Numa nota divulgada hoje à noite, a Câmara Municipal de Loures informou que acompanha em permanência a situação no Bairro São Benedito, em Camarate, e que foi preciso “interditar o acesso a um número alargado de habitações”.
O comandante nacional da Proteção Civil, Mário Silvestre, já tinha dito hoje, num balanço sobre o mau tempo, que na vila de Camarate, no concelho de Loures (distrito de Lisboa), um movimento de terras causou danos em várias habitações, tendo admitido a necessidade de terem de ser retiradas cerca de 70 pessoas.

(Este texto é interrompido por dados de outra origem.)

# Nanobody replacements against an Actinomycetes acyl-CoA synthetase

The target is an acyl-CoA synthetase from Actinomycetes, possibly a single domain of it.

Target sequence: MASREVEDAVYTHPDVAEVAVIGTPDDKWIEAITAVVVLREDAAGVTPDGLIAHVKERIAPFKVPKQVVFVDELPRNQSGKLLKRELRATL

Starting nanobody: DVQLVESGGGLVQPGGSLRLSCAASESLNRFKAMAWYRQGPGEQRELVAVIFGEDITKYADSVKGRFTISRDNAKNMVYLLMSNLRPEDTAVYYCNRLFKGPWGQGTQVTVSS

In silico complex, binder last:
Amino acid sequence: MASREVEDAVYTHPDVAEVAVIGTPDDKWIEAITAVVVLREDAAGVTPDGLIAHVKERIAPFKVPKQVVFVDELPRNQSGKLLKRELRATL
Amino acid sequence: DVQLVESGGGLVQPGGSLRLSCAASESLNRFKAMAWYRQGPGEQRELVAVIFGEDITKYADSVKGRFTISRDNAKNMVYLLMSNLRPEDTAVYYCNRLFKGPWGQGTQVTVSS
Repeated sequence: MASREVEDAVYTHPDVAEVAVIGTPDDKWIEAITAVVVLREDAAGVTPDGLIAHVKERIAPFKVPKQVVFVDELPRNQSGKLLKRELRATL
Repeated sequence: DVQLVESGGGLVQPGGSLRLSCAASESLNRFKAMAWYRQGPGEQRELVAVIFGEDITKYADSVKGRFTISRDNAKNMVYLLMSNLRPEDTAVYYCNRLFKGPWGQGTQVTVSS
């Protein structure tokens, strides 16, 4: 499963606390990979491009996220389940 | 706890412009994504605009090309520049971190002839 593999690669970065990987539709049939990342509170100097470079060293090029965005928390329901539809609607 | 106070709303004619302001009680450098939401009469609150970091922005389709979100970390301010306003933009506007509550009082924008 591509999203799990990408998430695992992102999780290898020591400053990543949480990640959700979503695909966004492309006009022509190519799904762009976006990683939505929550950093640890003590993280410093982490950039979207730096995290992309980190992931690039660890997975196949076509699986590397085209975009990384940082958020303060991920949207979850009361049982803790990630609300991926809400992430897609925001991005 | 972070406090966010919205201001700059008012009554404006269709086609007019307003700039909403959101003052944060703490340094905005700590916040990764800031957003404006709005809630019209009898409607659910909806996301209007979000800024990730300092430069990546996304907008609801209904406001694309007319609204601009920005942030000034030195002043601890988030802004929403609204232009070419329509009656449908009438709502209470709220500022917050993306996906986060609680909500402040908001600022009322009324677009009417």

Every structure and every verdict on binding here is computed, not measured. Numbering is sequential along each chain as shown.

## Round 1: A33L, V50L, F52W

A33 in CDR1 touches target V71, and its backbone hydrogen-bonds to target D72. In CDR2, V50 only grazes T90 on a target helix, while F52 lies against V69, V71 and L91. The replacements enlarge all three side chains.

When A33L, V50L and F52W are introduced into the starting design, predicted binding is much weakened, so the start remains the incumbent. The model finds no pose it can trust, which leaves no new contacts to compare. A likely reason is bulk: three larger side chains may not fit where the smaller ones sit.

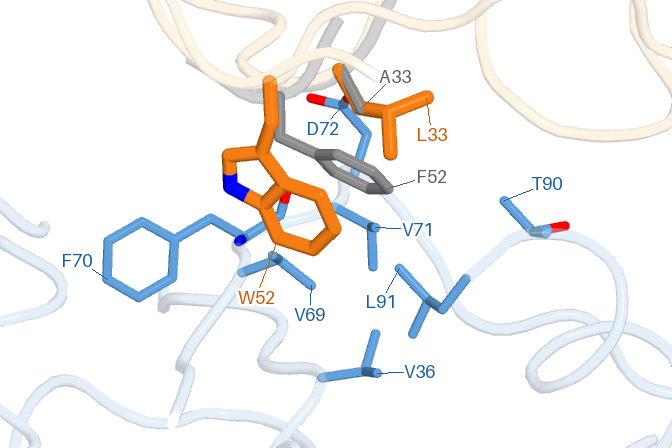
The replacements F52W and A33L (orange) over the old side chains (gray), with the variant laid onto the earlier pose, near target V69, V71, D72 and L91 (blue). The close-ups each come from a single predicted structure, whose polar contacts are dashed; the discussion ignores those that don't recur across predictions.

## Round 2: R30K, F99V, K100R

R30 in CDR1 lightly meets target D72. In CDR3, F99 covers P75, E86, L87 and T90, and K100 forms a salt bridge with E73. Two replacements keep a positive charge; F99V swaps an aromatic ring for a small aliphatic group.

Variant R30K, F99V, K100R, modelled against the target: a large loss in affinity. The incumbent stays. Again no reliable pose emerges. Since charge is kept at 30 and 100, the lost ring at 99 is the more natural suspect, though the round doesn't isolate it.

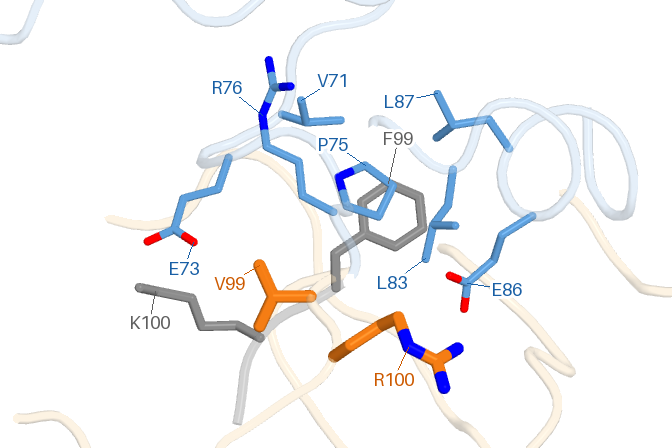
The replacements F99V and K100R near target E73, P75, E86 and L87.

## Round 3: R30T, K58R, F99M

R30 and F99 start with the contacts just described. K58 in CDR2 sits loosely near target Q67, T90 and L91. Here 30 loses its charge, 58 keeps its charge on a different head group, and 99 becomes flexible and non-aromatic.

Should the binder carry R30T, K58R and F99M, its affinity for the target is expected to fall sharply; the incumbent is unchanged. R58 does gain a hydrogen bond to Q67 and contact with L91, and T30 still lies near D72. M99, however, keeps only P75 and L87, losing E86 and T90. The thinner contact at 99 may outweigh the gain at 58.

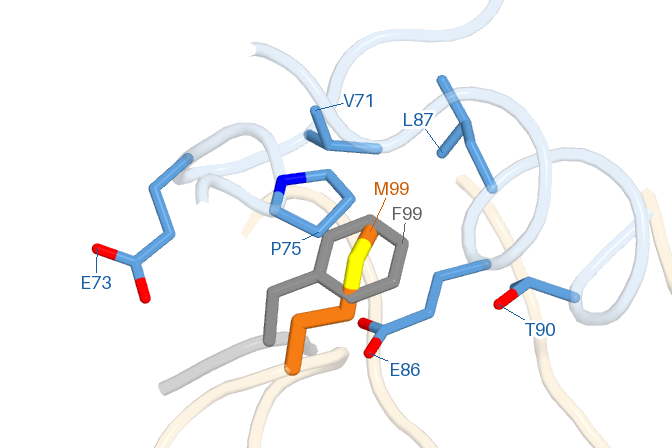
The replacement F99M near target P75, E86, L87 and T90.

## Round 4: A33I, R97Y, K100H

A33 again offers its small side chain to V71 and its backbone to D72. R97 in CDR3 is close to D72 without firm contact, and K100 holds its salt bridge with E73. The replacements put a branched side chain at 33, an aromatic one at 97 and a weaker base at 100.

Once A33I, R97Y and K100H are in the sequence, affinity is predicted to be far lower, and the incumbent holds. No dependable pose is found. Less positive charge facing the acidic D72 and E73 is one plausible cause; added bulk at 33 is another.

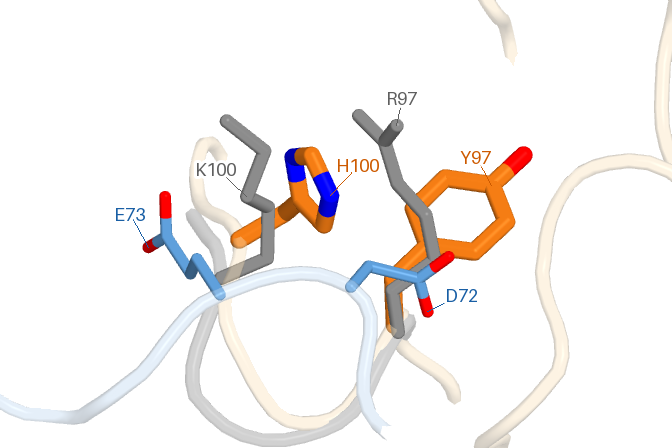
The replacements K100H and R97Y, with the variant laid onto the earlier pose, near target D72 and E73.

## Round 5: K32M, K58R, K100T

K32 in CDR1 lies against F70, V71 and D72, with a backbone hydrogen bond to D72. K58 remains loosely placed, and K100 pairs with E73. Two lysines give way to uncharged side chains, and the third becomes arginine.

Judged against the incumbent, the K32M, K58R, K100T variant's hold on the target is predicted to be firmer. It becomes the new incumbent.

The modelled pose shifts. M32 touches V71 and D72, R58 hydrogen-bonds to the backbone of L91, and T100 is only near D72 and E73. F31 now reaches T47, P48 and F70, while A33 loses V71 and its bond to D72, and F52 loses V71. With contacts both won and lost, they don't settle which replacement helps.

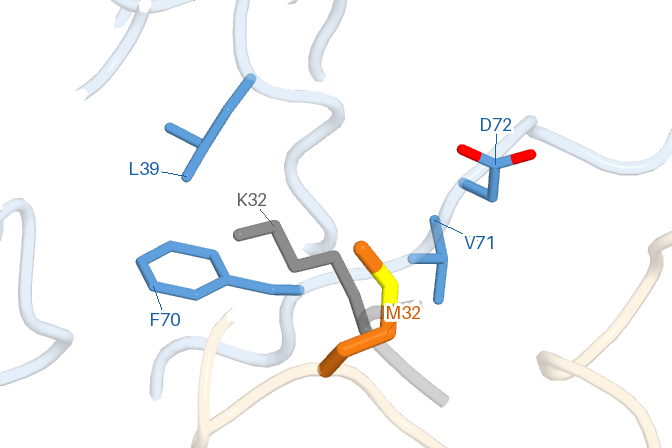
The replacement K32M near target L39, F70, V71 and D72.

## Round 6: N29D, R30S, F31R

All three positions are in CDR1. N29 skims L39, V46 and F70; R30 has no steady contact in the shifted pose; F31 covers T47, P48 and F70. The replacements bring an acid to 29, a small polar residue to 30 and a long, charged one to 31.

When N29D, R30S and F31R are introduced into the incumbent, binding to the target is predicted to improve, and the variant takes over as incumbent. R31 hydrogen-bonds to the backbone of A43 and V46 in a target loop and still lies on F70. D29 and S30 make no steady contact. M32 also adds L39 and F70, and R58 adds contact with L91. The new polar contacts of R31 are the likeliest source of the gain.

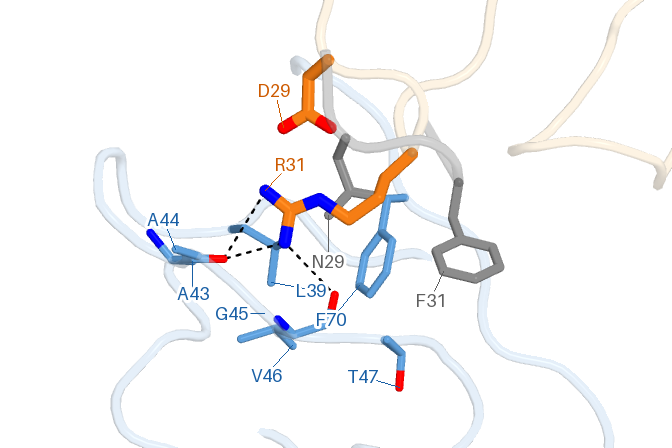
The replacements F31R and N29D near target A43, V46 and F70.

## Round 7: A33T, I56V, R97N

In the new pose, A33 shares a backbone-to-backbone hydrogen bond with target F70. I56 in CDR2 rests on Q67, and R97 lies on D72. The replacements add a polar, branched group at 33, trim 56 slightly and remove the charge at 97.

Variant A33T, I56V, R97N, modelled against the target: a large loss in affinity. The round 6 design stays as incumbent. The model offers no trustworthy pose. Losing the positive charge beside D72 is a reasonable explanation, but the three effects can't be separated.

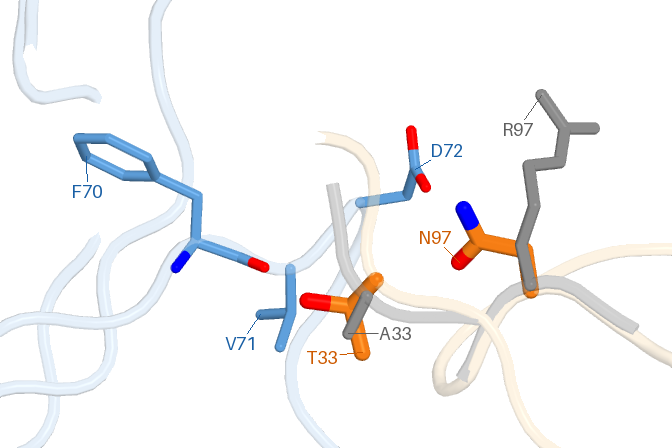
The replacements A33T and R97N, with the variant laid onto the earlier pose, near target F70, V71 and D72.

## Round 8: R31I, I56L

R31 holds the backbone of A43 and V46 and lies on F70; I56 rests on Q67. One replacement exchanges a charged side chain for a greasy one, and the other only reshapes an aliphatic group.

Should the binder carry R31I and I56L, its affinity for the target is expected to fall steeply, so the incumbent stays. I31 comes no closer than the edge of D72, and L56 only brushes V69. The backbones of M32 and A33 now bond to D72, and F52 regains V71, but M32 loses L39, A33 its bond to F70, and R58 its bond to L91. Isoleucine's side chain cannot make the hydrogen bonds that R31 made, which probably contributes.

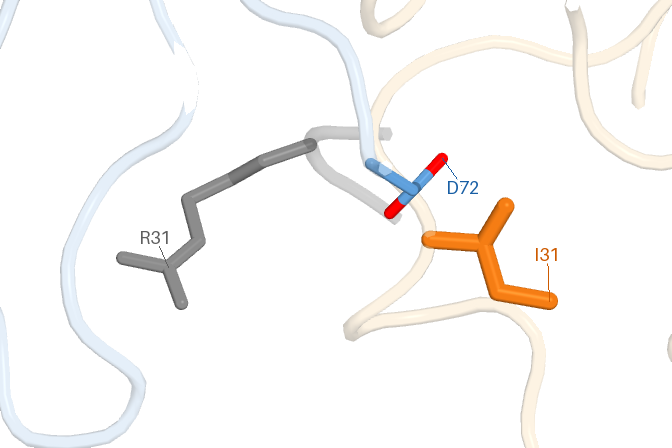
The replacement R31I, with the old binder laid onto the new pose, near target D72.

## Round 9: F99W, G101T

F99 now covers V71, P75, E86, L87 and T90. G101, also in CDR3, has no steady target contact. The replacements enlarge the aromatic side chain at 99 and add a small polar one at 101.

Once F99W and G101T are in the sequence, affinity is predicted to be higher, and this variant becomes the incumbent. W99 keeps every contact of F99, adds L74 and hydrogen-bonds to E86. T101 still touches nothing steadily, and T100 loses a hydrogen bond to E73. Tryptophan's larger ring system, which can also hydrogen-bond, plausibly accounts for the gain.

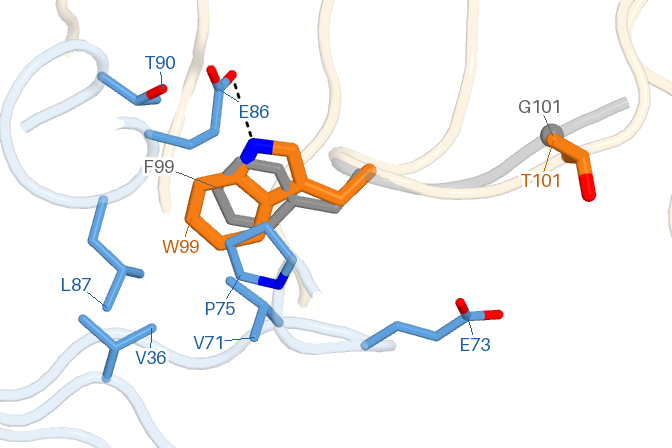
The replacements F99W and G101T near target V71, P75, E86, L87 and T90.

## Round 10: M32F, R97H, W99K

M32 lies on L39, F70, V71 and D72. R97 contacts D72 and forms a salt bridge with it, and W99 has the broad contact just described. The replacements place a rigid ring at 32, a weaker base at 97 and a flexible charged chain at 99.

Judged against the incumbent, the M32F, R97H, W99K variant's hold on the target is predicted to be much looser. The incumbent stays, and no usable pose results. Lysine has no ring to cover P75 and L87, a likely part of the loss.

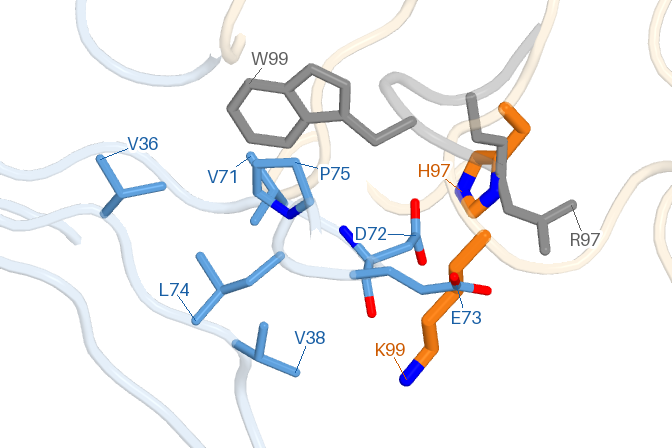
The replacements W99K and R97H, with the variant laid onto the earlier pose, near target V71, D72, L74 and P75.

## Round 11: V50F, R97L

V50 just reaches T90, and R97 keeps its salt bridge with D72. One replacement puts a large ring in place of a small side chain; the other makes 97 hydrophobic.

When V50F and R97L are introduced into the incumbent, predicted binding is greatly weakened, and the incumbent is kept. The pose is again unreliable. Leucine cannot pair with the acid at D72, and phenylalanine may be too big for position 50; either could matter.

A autarquia especificou, na nota, que a maioria dos agregados identificados encontrou solução provisória junto da rede familiar, tendo sido necessário encontrar resposta para os 18 agregados familiares.
E disse que, adicionalmente, um casal de idosos foi encaminhado para uma estrutura residencial “adequada às suas necessidades” e duas famílias foram encaminhadas para uma unidade hoteleira.
“Na próxima semana, está prevista a transferência dos munícipes que se encontram num pavilhão municipal para um outro espaço igualmente temporário”, indica a Câmara na nota, na qual se sublinha que as habitações em causa são ilegais e ficam “numa zona há muito identificada como insuscetível de reconversão urbanística e com risco para pessoas e bens”.
A situação, acrescenta, é do conhecimento das entidades e dos próprios moradores.
A Câmara de Loures diz no documento que já pediu, com caráter de urgência, uma reunião ao ministro das Infraestruturas e da Habitação, Miguel Pinto Luz, para encontrar soluções para as famílias.
Catorze pessoas morreram em Portugal desde a semana passada na sequência da passagem das depressões Kristin, Leonardo e Marta, que provocaram também muitas centenas de feridos e desalojados.
A destruição total ou parcial de casas, empresas e equipamentos, a queda de árvores e de estruturas, o fecho de estradas, escolas e serviços de transporte, e o corte de energia, água e comunicações, inundações e cheias são as principais consequências materiais do temporal.
As regiões Centro, Lisboa e Vale do Tejo e Alentejo são as mais afetadas.
O Governo prolongou a situação de calamidade até dia 15 para 68 concelhos e anunciou medidas de apoio até 2,5 mil milhões de euros.